Posted: Friday 3 December 2010
With an increasing number of homeowners having been unable to sell their properties in 2010, they have, inevitably, been looking at alternative options. One of these is to buy without selling and to let out the present property until the market improves or at least a purchaser can be found.
The advantage of this course is that people can move on to their new properties and, for that reason, the possibility should not be discounted, but there are drawbacks and a number of issues that need to be resolved before you can pursue this option.
Firstly, your lender would have to agree to allow you to run two mortgages – one for the house that you buy and the second for the retained property that you are letting out. This will involve the lenders looking at your total income and deciding whether that supports the two mortgages. You would, of course, be asking them to include the prospective rental income in arriving at this calculation, but lenders will take a different view of the extent to which they will include unearned income of this kind and it might be that your bank or building society would decide that they wanted to change the basis of your present loan to the equivalent of a “buy to let” mortgage and there would, no doubt, be arrangement fees charged by the bank. Clearly, this is a matter that you would have to check out at the very beginning, to see whether your lender would agree to the proposal and, if so, on what terms. You would also have to bear in mind that you would be taking on a major financial commitment, having to service two mortgages. Interest rates are, at present, very low, but obviously there is no guarantee that they will continue at these levels and the only direction is upwards.

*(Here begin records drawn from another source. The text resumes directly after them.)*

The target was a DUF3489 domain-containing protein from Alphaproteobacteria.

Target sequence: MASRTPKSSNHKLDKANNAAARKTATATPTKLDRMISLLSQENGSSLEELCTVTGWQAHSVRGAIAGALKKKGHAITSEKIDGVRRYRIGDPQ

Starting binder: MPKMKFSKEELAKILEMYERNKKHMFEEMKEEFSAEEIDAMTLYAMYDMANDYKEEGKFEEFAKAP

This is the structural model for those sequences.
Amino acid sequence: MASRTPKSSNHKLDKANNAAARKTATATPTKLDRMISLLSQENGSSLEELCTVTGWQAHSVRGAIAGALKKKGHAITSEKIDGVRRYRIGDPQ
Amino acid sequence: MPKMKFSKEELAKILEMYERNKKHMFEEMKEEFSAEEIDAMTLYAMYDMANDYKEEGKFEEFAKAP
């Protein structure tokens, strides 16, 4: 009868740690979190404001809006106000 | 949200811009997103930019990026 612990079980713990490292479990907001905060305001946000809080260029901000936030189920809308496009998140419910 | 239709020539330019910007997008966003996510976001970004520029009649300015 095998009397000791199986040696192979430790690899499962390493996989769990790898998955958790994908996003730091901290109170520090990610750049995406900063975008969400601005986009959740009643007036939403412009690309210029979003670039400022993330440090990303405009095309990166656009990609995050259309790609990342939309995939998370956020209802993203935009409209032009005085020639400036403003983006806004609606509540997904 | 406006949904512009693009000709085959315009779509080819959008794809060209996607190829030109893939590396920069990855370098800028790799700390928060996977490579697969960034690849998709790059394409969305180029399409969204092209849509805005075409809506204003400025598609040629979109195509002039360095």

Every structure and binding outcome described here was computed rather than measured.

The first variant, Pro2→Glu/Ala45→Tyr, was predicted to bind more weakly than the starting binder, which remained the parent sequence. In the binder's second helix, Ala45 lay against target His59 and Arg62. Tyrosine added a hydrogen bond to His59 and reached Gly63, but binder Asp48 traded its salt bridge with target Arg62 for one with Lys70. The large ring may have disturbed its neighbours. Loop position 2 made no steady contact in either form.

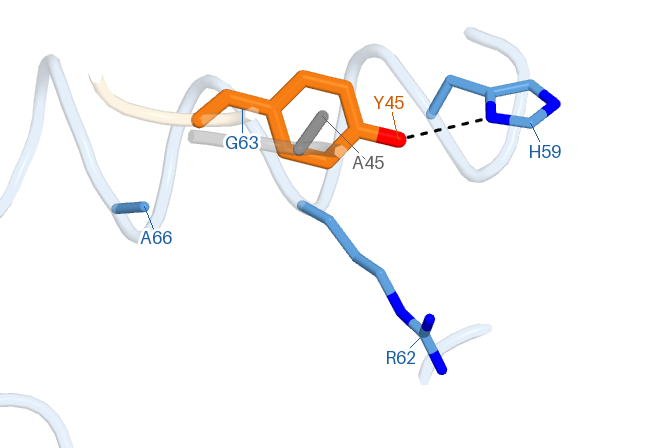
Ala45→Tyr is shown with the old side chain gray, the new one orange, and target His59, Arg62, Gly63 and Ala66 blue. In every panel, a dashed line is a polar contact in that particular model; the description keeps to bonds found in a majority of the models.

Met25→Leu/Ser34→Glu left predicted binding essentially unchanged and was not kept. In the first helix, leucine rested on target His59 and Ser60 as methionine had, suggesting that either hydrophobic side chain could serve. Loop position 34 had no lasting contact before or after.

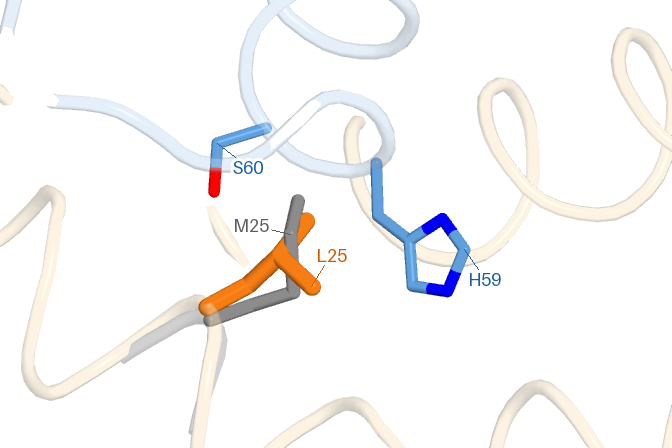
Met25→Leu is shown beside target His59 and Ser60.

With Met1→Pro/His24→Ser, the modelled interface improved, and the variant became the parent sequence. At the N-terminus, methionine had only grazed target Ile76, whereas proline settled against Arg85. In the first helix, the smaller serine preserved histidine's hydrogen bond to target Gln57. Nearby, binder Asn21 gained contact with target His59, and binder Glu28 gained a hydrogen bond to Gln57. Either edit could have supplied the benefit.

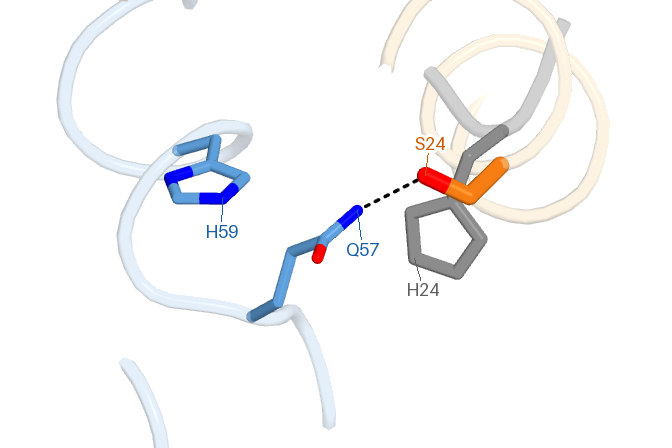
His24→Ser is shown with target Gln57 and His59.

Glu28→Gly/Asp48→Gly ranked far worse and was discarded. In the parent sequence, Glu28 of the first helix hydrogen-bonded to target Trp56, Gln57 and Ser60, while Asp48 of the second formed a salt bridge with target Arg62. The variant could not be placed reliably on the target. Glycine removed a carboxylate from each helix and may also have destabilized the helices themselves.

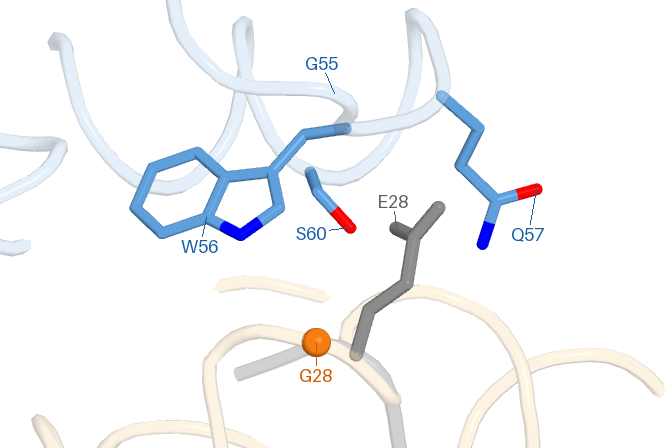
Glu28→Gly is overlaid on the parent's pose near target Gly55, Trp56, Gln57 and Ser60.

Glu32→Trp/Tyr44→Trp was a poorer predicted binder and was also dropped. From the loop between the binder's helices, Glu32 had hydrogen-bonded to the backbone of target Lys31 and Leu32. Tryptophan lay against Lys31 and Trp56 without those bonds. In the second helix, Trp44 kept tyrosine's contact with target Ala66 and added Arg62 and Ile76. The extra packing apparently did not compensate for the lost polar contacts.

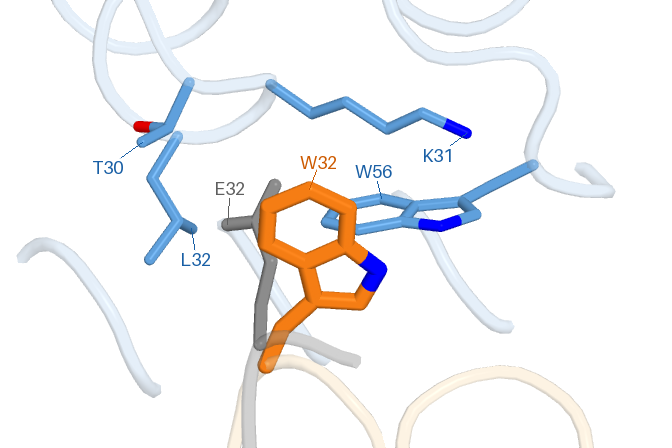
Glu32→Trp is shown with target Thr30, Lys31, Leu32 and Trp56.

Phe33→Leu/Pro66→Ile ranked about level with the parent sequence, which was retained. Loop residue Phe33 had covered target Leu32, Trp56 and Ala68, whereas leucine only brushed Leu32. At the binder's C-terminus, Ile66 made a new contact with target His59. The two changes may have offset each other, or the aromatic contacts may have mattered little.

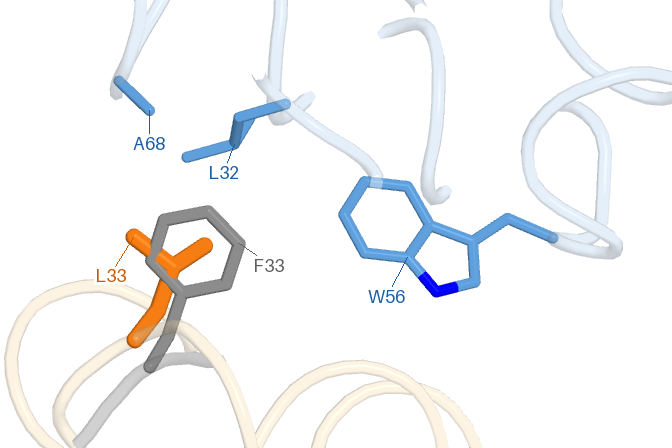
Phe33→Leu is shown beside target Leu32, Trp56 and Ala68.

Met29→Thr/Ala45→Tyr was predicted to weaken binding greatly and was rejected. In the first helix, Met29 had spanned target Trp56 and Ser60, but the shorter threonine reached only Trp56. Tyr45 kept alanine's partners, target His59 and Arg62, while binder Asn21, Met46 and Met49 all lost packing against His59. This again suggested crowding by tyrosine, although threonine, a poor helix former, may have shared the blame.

If your lenders do agree, they will insist that the form of tenancy that you use is a Short Assured Tenancy. This is an agreement for a period of not less than six months and the documentation is definitely not something that you should try to do yourself. Ask your solicitor to prepare it for you and to advise you of your rights and your obligations, as the property then has to meet the Repairing Standard and, depending on the number of people that you intend to allow to occupy it, you may need an HMO Licence, which will cause delay and considerable expense.
At a practical level, letting out your house means that you are not able to sell it for six months, so you will want to avoid the situation in which you lose the benefit of both the spring and the autumn markets. Clearly, you will lose one or the other, but you do not want to miss both. The house-selling market is less seasonal than it used to be, but the greatest activity will be in April/May and September/October. It is possible to put a property on the market whilst the tenant is still in residence, but it is not realistic to expect that it will be as tidy as you would like it to be if you were showing your own home and, of course, there is no obligation on the tenant to be co-operative when it comes to showing the property to prospective purchasers. You should, therefore, assume that you will not be able to actively market it until the tenancy has come to an end. Bear in mind also that the condition of the property will deteriorate during the period of the tenancy, so you should allow a little time for cleaning it and preparing it for sale.
There are funding difficulties to be overcome and there are risks, particularly if the tenant turns out to be a bad choice, but if your lender will agree to the total funding that is required, it is an option worth considering, because it has a huge advantage of allowing you to make the move in the property market that you wish or that circumstances have forced upon you.